[Saved data entries]

━━━━━━━━━━━━━━━━━━━━━━━━━━━━━━

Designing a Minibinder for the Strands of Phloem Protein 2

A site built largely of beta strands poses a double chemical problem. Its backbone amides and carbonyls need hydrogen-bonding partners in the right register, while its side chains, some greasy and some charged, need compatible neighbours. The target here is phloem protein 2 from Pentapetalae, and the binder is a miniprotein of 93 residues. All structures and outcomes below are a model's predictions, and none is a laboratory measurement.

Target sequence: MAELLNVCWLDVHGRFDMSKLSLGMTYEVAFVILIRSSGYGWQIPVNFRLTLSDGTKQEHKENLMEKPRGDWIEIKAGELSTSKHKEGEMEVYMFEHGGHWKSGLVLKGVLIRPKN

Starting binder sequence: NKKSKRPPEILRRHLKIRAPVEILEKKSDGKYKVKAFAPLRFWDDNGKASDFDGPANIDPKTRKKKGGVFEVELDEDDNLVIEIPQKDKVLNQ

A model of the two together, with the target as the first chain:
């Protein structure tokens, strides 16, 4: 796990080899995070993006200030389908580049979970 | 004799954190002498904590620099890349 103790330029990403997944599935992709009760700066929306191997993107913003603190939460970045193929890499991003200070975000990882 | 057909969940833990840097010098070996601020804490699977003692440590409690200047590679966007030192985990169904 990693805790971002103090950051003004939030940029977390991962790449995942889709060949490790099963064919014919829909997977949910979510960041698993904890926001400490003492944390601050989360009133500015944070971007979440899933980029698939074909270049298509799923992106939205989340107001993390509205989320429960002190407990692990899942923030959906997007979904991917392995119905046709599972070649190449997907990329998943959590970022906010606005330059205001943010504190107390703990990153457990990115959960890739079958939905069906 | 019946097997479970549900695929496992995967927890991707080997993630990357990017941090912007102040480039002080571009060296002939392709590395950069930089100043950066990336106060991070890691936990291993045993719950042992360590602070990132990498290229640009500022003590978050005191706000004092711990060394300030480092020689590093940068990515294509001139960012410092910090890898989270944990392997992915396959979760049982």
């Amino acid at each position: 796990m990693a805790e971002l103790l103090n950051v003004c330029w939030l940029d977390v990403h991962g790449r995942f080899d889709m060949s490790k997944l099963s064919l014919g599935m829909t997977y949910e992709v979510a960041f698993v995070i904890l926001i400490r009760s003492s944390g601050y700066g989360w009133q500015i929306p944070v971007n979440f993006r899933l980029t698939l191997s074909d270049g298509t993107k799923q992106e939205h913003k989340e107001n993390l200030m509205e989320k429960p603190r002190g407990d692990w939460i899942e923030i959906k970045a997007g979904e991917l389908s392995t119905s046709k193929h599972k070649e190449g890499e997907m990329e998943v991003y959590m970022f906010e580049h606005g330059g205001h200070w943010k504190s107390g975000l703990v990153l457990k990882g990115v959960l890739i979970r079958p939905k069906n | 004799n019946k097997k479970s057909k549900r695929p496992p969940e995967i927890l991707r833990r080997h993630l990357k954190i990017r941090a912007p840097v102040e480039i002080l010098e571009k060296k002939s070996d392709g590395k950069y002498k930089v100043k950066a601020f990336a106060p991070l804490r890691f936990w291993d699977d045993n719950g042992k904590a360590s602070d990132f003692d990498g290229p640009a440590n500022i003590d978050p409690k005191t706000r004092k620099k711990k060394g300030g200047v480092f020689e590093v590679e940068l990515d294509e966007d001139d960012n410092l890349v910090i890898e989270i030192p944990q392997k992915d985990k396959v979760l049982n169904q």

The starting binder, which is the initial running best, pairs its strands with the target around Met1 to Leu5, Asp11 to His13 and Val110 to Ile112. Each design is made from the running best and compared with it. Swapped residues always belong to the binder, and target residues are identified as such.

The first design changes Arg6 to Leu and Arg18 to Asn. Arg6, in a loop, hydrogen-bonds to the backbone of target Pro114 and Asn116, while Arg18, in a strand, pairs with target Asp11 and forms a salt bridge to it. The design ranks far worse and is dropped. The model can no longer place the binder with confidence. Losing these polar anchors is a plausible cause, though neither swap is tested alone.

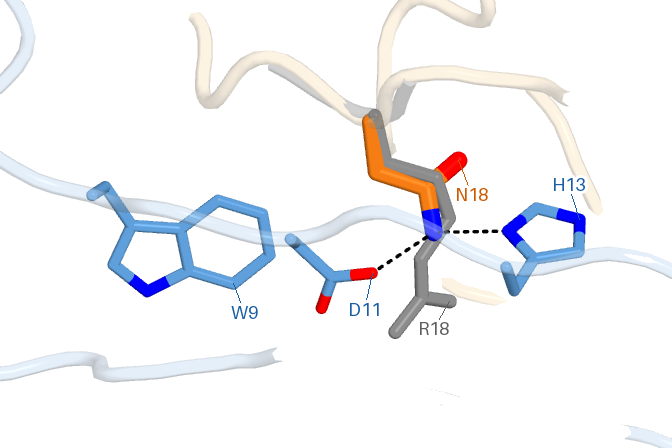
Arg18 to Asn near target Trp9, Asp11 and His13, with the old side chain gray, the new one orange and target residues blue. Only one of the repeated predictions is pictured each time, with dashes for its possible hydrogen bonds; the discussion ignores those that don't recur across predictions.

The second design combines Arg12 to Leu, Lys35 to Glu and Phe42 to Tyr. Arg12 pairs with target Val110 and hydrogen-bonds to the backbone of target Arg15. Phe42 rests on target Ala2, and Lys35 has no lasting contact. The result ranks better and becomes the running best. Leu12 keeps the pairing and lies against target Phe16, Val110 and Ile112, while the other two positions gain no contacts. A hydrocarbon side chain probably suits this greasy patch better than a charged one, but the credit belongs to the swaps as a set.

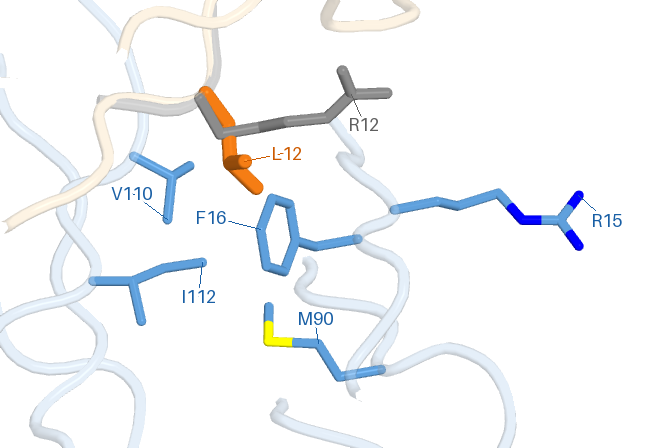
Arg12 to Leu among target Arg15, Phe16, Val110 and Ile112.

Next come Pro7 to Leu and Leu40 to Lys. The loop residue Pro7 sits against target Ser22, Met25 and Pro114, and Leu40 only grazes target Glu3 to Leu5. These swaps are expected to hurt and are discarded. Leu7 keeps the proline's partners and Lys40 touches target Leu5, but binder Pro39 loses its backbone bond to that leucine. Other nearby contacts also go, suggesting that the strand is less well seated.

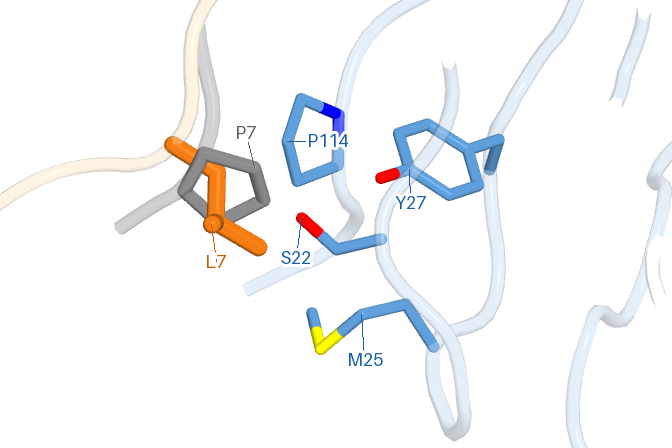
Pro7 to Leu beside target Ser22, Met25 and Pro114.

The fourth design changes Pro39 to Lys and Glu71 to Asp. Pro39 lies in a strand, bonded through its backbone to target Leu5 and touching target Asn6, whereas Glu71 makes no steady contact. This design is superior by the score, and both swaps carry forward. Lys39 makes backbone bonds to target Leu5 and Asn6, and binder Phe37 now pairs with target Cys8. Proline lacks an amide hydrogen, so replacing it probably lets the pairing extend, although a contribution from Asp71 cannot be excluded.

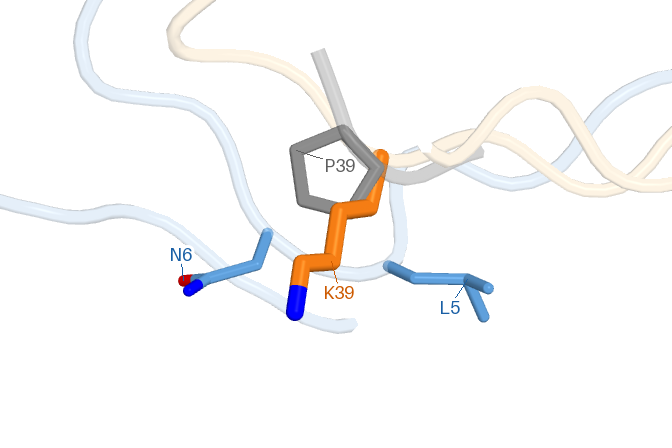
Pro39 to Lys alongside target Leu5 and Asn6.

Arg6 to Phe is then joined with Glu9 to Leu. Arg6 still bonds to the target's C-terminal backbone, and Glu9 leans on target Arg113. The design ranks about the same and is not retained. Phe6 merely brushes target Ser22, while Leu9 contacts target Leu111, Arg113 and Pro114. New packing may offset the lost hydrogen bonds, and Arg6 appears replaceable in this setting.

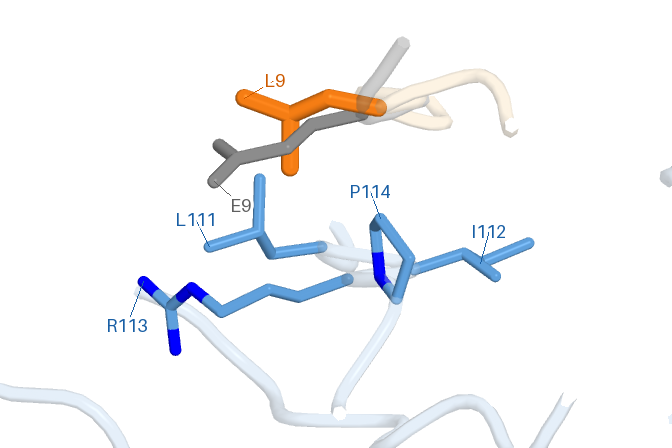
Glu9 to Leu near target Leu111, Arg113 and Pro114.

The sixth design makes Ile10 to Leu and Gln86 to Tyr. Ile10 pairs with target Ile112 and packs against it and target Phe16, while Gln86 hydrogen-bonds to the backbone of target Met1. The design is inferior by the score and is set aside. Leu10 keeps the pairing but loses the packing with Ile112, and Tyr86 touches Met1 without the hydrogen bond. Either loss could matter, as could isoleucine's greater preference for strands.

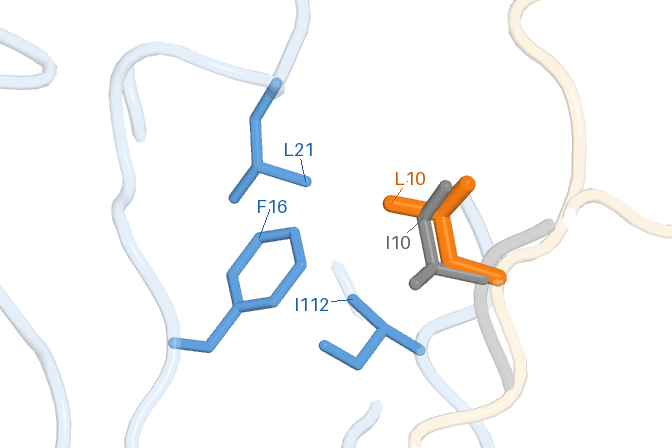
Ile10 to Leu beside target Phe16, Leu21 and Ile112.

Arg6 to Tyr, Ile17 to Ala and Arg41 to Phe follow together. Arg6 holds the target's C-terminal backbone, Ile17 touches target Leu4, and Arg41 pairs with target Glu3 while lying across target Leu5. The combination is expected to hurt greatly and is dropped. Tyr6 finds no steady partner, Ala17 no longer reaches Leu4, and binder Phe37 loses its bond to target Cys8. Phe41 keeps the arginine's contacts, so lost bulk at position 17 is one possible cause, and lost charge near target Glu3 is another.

━━━━━━━━━━━━━━━━━━━━━━━━━━━━━━

## Work to complete
Look back at the data above, then output exactly the lines from the line holding "Pro7 to Leu beside" up to and including the line holding "Pro39 to Lys alongside target Leu5 and Asn6.". Leave out the pictures.

## Task answer
Pro7 to Leu beside target Ser22, Met25 and Pro114.

The fourth design changes Pro39 to Lys and Glu71 to Asp. Pro39 lies in a strand, bonded through its backbone to target Leu5 and touching target Asn6, whereas Glu71 makes no steady contact. This design is superior by the score, and both swaps carry forward. Lys39 makes backbone bonds to target Leu5 and Asn6, and binder Phe37 now pairs with target Cys8. Proline lacks an amide hydrogen, so replacing it probably lets the pairing extend, although a contribution from Asp71 cannot be excluded.

Pro39 to Lys alongside target Leu5 and Asn6.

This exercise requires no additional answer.